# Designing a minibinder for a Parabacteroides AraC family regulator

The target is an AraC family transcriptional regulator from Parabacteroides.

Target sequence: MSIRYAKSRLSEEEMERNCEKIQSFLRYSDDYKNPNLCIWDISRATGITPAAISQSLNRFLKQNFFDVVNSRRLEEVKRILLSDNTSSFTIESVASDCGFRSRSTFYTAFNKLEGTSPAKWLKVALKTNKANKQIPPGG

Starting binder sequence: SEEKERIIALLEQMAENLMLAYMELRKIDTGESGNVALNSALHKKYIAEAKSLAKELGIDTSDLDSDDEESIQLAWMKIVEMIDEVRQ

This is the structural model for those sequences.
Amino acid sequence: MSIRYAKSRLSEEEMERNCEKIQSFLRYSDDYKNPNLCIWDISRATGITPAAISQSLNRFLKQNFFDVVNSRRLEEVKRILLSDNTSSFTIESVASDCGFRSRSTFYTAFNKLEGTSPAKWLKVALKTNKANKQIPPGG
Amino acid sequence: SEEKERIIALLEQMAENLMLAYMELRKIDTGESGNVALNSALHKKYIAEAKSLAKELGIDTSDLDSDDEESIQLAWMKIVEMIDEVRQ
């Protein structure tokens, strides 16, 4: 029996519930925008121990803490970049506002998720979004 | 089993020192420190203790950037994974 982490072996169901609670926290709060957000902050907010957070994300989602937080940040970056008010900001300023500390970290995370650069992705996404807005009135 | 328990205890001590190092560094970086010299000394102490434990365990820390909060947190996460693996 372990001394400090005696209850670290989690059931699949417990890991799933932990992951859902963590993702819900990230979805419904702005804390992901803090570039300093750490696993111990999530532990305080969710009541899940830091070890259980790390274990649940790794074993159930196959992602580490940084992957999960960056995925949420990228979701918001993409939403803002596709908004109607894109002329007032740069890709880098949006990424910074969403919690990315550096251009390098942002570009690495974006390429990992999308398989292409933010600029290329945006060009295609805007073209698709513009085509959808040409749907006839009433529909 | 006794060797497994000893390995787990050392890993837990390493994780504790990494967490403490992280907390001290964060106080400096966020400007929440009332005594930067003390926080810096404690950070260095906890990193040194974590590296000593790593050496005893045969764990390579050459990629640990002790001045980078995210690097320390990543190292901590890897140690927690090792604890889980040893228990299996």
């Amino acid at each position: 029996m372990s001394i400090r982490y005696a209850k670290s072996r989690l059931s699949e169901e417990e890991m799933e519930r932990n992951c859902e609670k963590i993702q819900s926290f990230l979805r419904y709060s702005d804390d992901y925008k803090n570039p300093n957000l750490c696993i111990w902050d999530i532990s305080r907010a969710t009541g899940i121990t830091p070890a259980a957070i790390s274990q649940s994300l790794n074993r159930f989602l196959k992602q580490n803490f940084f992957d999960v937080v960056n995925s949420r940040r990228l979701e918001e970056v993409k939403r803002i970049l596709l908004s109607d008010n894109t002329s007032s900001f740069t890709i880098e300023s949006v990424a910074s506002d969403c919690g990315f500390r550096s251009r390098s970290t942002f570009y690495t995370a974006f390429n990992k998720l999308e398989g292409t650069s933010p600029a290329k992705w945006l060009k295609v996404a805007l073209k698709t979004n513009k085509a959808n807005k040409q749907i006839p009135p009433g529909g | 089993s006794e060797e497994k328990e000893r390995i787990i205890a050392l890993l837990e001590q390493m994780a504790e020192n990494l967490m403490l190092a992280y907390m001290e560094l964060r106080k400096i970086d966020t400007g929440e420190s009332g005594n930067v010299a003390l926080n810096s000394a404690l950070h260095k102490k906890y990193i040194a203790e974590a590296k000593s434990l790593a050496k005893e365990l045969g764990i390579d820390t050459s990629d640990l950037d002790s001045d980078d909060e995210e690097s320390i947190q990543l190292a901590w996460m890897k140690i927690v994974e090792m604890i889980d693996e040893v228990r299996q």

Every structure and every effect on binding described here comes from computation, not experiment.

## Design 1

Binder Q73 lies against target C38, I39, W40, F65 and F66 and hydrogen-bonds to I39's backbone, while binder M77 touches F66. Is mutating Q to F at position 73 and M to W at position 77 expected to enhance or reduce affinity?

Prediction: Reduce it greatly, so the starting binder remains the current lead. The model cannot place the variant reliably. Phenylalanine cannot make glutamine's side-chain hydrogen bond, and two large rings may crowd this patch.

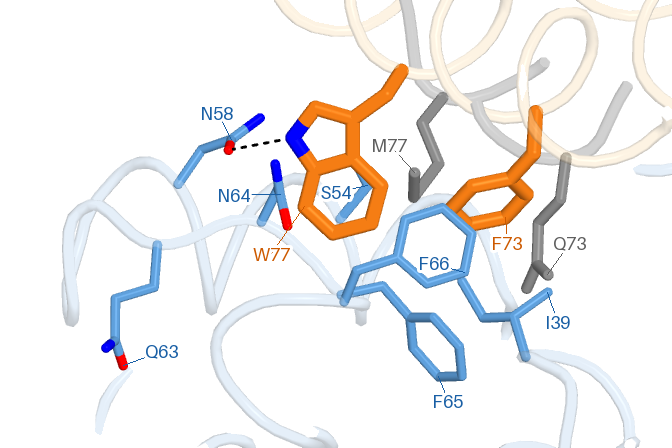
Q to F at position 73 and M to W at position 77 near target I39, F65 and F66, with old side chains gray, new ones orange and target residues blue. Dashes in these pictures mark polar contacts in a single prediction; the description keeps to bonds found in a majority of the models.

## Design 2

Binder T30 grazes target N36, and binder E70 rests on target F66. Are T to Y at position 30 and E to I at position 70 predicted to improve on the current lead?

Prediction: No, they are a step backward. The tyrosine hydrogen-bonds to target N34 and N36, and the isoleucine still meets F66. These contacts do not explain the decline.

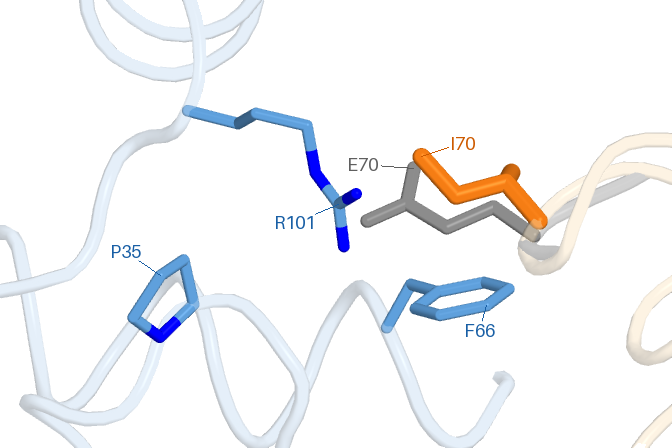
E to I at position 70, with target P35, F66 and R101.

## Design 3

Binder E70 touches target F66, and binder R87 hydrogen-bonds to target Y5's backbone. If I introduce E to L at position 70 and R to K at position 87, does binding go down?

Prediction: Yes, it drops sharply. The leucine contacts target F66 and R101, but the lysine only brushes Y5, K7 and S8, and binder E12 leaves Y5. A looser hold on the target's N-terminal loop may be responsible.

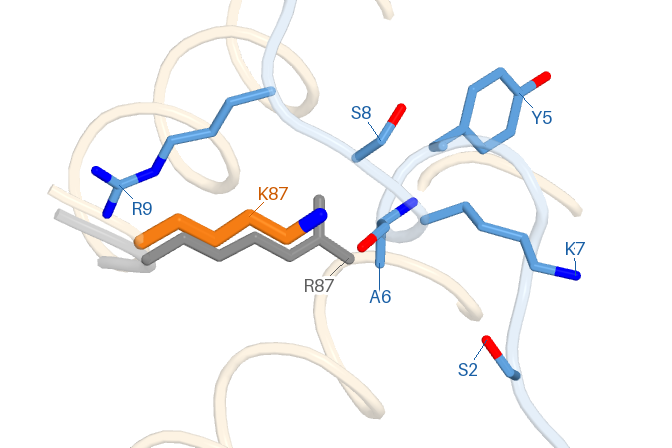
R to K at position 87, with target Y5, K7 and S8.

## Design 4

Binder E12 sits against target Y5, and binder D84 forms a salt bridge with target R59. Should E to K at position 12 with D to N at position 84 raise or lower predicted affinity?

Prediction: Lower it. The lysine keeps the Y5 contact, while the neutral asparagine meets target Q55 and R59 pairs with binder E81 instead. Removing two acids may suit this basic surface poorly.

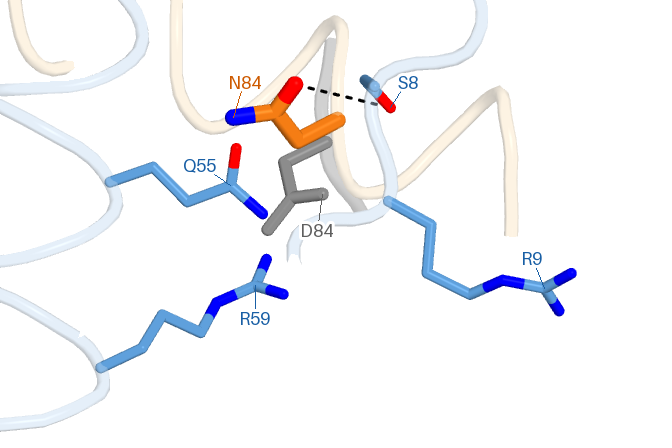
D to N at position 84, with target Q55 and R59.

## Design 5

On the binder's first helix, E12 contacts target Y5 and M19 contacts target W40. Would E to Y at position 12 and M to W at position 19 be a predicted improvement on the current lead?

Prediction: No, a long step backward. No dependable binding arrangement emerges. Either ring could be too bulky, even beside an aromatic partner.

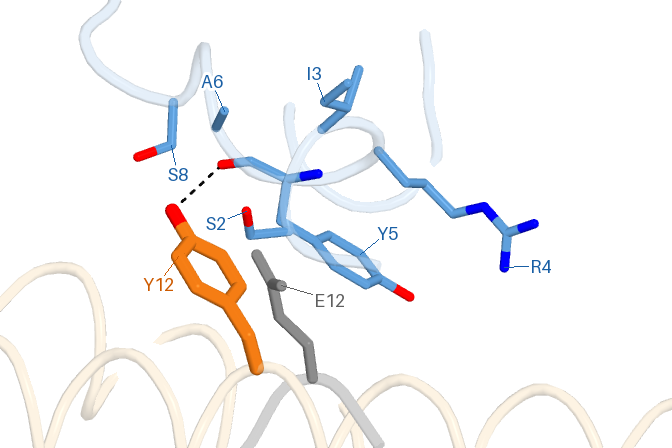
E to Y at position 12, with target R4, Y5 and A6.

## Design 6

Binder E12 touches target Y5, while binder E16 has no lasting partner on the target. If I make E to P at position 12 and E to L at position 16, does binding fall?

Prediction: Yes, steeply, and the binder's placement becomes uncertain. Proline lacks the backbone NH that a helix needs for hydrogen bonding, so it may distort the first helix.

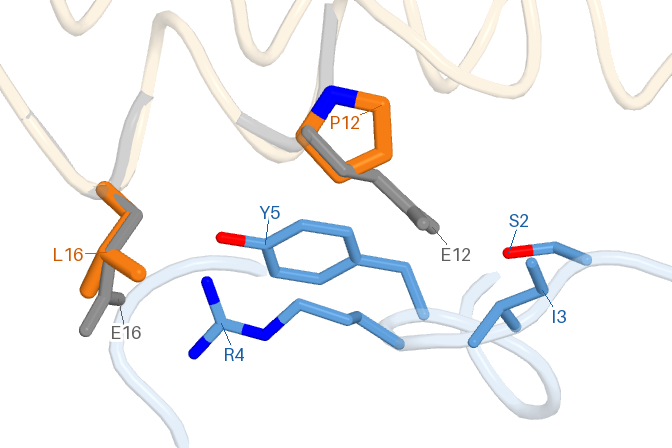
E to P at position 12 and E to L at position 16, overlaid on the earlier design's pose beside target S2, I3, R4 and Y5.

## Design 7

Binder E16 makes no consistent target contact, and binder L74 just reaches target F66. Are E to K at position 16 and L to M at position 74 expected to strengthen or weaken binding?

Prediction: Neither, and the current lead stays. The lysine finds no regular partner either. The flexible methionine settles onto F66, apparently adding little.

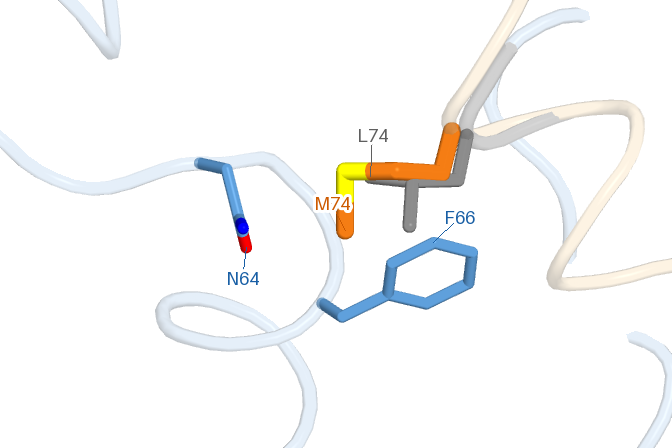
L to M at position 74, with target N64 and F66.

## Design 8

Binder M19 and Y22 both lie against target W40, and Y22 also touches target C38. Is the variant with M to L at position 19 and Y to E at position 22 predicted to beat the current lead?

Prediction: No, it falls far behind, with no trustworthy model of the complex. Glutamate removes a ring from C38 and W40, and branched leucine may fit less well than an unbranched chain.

::::::::::

YOUR ASSIGNMENT: Show the lines of the records that contain the word "AraC".

ANSWER TO THIS TASK:
# Designing a minibinder for a Parabacteroides AraC family regulator
The target is an AraC family transcriptional regulator from Parabacteroides.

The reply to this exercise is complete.